• **Work request**
Set down each line from the start of the material exactly, please, up to and including the one that contains "The target was".

======== Given entries

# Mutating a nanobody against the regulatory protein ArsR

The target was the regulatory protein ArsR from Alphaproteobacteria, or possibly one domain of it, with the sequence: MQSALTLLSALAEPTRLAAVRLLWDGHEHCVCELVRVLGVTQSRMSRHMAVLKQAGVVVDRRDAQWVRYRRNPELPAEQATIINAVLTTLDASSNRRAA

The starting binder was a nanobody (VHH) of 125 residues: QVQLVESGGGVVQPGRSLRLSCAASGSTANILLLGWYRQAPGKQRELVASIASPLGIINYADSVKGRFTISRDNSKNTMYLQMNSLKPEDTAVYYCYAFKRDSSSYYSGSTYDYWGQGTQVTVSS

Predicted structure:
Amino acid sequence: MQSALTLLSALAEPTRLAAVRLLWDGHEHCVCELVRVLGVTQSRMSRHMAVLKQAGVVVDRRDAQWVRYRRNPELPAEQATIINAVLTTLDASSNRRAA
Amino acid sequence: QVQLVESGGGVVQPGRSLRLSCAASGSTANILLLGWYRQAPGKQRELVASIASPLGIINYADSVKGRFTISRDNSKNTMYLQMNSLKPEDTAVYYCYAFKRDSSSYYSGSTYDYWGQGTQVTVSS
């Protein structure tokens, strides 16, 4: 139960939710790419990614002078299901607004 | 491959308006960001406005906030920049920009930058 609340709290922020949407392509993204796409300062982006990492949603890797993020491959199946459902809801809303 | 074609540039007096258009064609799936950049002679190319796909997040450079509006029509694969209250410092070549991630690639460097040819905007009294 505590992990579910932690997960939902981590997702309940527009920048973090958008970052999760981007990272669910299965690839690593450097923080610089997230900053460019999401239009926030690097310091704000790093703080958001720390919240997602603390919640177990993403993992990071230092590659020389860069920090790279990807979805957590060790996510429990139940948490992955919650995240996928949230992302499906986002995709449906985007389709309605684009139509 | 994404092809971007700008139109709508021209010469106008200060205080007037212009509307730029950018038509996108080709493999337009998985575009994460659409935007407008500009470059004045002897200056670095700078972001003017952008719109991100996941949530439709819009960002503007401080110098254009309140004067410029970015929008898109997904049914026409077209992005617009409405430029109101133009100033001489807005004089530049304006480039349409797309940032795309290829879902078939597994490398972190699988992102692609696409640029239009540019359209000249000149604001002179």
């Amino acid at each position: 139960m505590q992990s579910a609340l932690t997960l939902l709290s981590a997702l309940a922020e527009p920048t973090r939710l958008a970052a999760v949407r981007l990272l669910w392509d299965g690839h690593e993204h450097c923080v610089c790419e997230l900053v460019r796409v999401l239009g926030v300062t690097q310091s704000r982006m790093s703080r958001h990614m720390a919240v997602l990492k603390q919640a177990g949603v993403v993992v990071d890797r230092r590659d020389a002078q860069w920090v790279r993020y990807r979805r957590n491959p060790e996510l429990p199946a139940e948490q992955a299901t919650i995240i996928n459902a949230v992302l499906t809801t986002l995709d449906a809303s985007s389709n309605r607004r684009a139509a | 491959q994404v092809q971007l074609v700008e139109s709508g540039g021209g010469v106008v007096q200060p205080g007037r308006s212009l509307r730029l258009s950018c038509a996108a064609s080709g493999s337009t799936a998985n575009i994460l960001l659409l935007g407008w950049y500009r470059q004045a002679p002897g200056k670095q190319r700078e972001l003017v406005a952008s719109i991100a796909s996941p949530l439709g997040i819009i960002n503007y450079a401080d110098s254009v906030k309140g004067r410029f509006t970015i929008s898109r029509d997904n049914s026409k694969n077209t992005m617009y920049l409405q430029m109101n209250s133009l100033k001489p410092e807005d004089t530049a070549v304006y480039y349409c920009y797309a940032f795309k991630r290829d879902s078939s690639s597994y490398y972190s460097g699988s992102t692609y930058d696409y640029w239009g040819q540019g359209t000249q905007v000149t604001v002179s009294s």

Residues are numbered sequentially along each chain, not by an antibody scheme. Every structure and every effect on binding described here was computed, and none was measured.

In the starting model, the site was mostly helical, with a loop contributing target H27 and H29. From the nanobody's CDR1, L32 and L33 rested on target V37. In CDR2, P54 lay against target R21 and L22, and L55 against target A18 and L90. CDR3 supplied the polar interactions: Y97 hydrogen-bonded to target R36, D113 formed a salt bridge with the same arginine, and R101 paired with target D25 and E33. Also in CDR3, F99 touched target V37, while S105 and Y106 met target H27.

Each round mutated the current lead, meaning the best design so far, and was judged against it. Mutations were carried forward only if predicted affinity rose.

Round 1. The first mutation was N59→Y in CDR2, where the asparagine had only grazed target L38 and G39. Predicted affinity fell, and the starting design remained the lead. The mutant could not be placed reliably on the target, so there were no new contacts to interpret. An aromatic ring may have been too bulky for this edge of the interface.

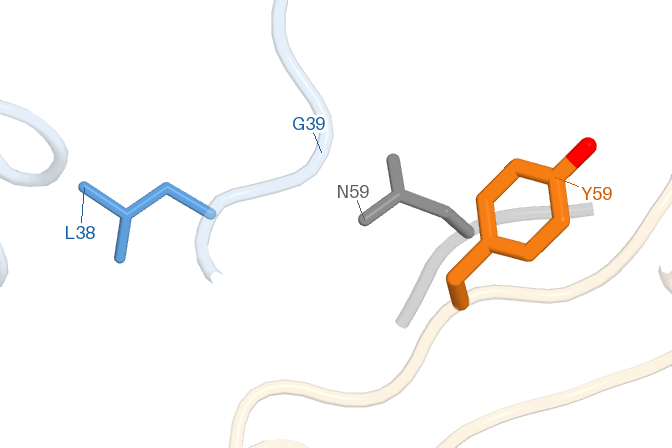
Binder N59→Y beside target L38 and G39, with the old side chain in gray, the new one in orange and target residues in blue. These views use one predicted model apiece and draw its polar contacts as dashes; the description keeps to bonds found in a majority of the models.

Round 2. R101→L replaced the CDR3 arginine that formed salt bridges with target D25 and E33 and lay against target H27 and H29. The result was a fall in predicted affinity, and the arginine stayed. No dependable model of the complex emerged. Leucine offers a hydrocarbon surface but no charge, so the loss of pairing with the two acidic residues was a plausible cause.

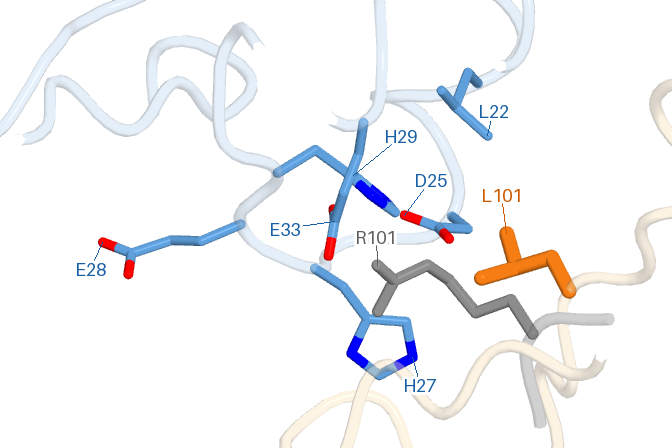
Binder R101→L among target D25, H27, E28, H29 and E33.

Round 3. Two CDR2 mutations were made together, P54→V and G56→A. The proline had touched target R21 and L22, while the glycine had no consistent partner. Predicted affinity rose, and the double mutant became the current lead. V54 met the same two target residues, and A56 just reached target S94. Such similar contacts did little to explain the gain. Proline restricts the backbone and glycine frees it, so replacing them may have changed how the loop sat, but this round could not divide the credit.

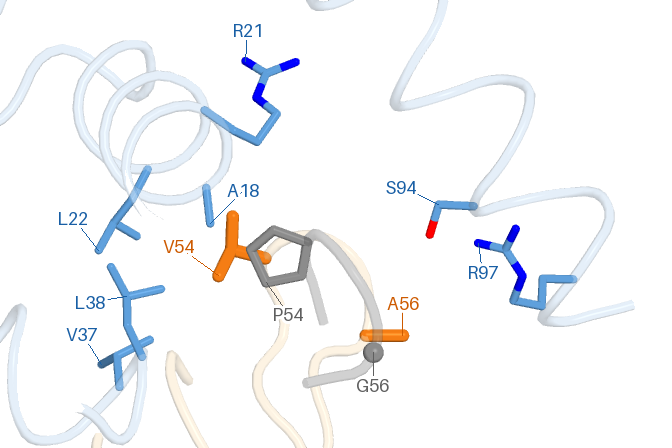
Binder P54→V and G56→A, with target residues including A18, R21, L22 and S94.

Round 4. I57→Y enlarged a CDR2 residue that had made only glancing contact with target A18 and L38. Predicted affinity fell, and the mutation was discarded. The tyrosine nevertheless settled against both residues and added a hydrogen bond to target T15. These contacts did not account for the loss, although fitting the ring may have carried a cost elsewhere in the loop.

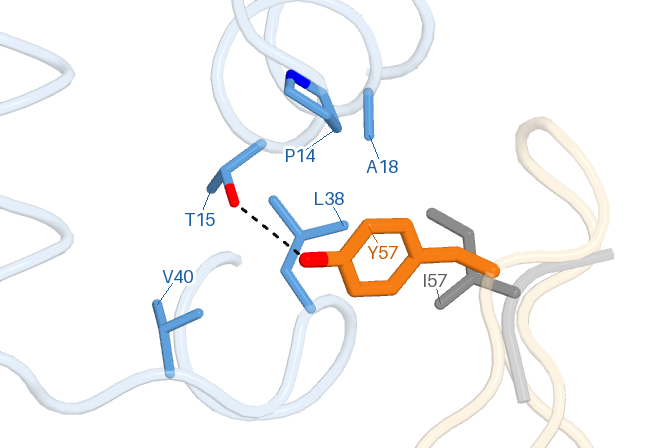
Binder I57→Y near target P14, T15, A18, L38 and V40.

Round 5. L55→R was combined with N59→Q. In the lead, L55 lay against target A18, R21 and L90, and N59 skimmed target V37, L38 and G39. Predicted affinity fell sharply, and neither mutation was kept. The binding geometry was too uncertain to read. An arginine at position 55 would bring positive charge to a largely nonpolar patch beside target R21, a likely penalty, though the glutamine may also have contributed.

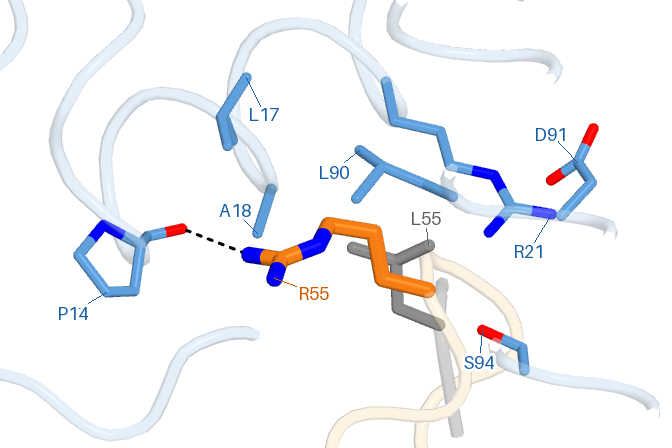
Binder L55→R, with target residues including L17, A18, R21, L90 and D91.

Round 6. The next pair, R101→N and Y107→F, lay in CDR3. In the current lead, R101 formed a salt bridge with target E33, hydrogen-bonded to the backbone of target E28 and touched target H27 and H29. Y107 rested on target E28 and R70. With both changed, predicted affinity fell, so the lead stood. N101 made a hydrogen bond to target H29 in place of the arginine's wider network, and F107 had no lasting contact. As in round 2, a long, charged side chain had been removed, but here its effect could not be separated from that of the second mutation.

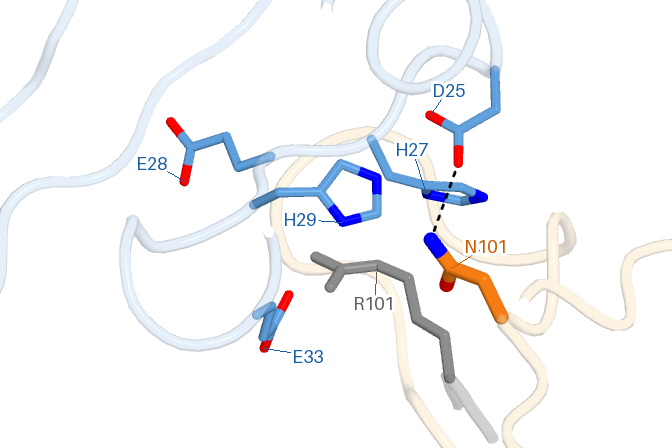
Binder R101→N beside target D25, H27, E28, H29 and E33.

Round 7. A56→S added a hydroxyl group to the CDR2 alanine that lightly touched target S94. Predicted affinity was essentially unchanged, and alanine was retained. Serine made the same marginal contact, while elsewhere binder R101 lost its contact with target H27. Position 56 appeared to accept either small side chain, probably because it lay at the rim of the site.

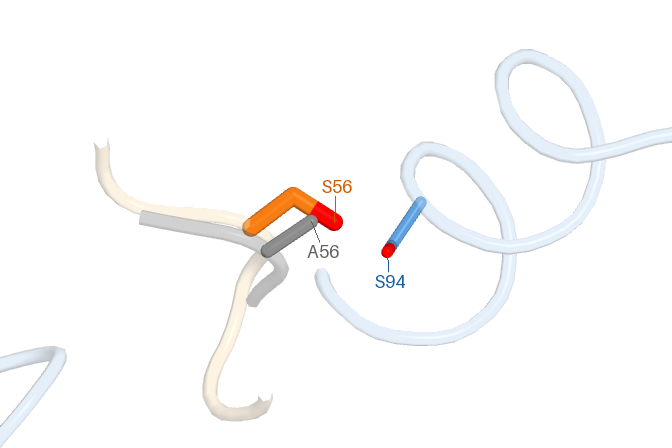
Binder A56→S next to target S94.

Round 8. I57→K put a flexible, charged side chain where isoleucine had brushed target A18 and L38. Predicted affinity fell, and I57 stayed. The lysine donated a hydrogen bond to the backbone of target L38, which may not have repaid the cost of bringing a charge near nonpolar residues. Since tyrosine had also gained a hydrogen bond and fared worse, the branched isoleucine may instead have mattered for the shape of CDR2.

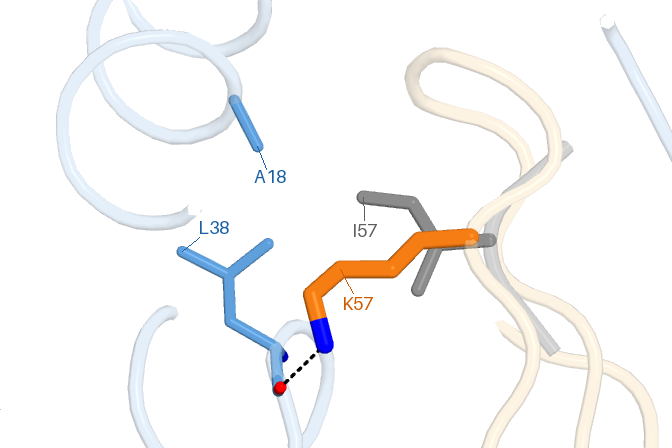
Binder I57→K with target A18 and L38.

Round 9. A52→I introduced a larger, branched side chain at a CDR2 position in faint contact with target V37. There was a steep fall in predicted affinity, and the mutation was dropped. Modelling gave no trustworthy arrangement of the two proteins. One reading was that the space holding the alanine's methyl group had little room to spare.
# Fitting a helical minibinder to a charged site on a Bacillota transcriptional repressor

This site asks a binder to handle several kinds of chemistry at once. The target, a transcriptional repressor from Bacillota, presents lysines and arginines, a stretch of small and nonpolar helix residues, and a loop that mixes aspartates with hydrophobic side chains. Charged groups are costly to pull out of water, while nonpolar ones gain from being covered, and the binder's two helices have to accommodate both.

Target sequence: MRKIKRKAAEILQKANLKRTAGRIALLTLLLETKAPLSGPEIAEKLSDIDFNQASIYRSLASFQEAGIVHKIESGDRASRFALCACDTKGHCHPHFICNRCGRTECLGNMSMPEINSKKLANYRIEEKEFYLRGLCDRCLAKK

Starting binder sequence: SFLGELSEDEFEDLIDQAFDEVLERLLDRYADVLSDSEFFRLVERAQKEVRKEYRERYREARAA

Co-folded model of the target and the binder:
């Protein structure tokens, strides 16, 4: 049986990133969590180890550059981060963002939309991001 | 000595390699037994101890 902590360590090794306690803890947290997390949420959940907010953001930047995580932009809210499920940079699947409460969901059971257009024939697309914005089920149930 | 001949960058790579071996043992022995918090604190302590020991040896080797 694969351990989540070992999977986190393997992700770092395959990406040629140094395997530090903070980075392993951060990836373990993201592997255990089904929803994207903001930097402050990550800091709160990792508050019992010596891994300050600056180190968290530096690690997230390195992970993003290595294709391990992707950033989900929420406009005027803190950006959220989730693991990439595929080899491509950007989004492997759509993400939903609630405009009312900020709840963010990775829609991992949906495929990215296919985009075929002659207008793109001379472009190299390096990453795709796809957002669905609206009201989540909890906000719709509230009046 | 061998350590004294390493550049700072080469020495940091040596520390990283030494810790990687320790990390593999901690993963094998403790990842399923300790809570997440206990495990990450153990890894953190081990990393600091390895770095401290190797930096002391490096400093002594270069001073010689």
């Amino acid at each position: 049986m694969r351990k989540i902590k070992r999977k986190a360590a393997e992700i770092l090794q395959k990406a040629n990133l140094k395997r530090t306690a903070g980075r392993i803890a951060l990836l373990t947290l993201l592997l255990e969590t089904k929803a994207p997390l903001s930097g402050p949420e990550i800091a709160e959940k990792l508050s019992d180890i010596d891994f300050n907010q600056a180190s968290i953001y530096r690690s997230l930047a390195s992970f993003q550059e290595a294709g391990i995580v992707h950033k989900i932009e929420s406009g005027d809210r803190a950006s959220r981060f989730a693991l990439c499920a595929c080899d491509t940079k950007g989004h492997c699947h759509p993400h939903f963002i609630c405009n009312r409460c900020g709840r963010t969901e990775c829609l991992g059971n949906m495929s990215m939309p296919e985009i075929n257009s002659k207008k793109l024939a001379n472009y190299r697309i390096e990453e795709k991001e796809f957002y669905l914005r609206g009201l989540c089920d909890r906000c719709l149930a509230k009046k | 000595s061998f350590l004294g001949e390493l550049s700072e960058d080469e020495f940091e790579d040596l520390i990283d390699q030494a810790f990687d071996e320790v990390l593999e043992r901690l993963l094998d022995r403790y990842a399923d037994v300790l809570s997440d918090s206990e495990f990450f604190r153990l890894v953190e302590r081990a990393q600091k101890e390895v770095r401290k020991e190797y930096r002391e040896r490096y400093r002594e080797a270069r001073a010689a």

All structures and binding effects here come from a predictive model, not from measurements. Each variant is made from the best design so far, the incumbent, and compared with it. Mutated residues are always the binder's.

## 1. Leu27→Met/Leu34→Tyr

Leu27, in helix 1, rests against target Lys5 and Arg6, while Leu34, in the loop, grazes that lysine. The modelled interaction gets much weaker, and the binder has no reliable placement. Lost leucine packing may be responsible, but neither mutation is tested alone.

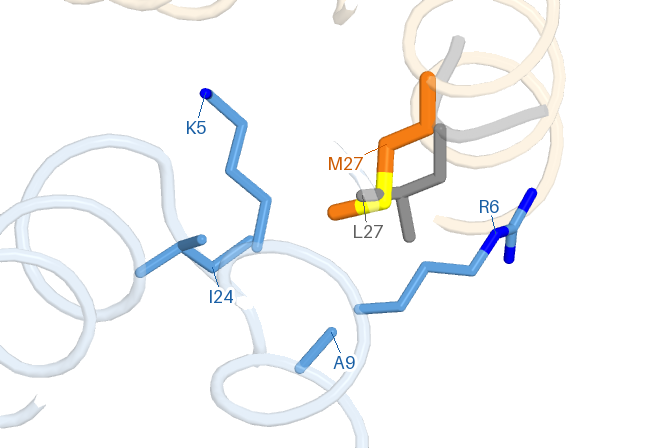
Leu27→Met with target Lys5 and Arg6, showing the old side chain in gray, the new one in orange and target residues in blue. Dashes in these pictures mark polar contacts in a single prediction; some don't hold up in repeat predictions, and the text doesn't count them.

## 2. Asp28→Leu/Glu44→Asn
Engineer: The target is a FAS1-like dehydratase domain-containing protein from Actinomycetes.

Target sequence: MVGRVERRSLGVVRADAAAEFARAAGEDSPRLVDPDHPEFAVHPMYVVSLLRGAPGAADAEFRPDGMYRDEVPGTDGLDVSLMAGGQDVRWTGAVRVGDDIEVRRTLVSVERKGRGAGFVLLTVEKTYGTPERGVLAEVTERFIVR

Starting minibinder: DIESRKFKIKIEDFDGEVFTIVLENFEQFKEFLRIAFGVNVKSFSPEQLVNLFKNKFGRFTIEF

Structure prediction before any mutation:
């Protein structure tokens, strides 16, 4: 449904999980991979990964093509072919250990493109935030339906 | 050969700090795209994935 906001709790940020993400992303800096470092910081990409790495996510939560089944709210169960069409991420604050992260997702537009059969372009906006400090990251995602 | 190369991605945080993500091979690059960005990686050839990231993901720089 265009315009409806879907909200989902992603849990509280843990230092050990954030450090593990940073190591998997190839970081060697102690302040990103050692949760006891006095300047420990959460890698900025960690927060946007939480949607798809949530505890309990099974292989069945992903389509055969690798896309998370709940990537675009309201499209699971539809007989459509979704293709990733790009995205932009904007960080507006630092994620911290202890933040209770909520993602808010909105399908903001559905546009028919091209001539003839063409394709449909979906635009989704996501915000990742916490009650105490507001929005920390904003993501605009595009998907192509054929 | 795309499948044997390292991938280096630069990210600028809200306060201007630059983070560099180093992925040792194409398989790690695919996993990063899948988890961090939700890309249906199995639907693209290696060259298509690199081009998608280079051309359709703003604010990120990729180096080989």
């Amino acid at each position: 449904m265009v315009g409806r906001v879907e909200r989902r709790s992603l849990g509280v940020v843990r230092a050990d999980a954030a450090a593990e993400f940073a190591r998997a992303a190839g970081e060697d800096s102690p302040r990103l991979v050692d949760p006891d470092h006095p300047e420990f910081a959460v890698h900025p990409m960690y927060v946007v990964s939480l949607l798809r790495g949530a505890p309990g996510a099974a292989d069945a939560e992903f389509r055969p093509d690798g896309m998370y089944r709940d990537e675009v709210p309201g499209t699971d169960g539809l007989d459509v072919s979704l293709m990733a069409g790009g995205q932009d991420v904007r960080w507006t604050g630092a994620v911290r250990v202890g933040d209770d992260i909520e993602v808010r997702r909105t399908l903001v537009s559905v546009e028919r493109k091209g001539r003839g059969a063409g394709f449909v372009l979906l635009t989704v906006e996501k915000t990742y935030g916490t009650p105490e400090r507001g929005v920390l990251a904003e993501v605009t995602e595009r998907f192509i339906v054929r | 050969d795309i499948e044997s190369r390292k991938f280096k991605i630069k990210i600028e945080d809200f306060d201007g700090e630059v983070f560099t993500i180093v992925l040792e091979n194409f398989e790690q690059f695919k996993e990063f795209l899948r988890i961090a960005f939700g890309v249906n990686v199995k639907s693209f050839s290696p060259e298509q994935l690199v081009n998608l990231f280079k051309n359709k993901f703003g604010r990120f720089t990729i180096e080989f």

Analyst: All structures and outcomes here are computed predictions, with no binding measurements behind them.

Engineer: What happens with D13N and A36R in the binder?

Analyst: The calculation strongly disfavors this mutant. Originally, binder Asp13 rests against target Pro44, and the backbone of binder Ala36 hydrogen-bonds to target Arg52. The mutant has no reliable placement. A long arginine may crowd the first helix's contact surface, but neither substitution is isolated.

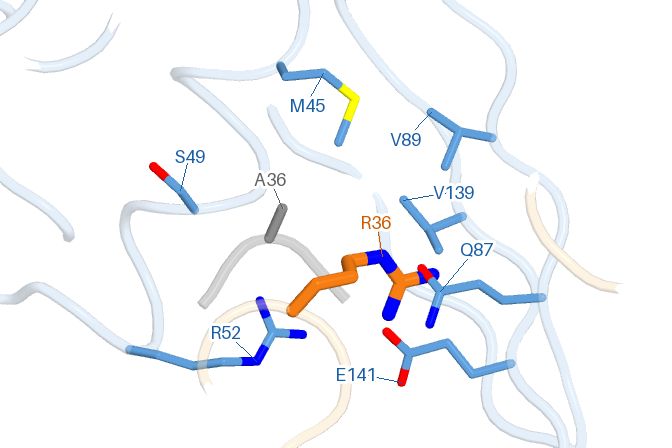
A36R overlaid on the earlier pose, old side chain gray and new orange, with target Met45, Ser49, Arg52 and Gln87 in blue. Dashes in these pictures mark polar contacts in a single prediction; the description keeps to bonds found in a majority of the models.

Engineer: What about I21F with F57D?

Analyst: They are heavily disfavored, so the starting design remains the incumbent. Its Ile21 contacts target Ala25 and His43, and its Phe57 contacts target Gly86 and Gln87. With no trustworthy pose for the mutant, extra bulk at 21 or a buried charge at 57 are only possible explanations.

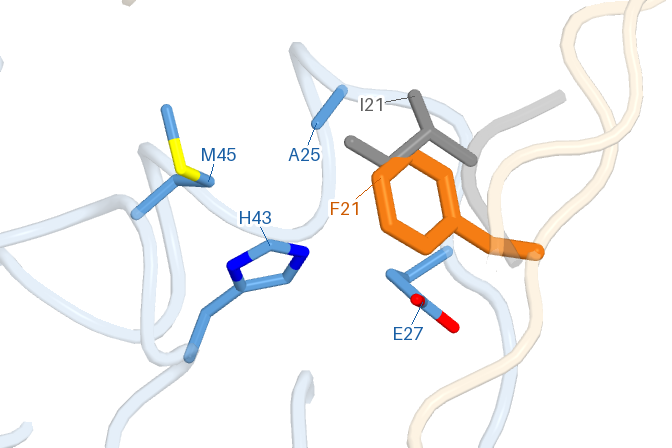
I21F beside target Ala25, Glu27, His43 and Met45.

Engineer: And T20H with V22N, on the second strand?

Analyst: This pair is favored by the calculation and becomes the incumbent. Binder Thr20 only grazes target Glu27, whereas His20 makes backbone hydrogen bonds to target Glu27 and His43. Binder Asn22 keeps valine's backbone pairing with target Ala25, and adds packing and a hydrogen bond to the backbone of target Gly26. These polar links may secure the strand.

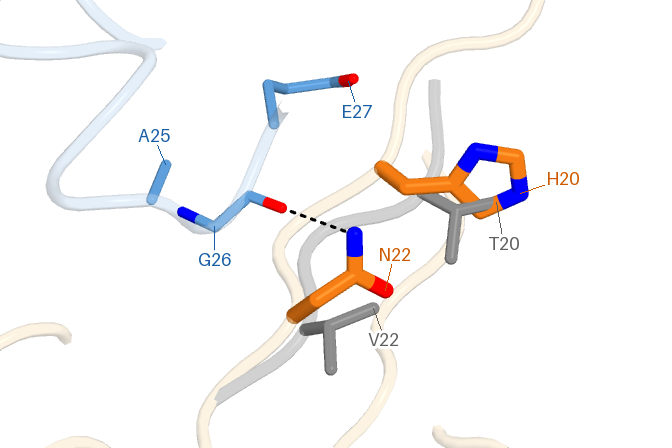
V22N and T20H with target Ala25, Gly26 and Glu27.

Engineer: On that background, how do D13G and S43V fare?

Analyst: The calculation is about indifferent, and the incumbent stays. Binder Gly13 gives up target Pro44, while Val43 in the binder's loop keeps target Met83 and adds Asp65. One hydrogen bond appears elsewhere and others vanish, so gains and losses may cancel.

================

• **Your response**
# Mutating a nanobody against the regulatory protein ArsR

The target was the regulatory protein ArsR from Alphaproteobacteria, or possibly one domain of it, with the sequence: MQSALTLLSALAEPTRLAAVRLLWDGHEHCVCELVRVLGVTQSRMSRHMAVLKQAGVVVDRRDAQWVRYRRNPELPAEQATIINAVLTTLDASSNRRAA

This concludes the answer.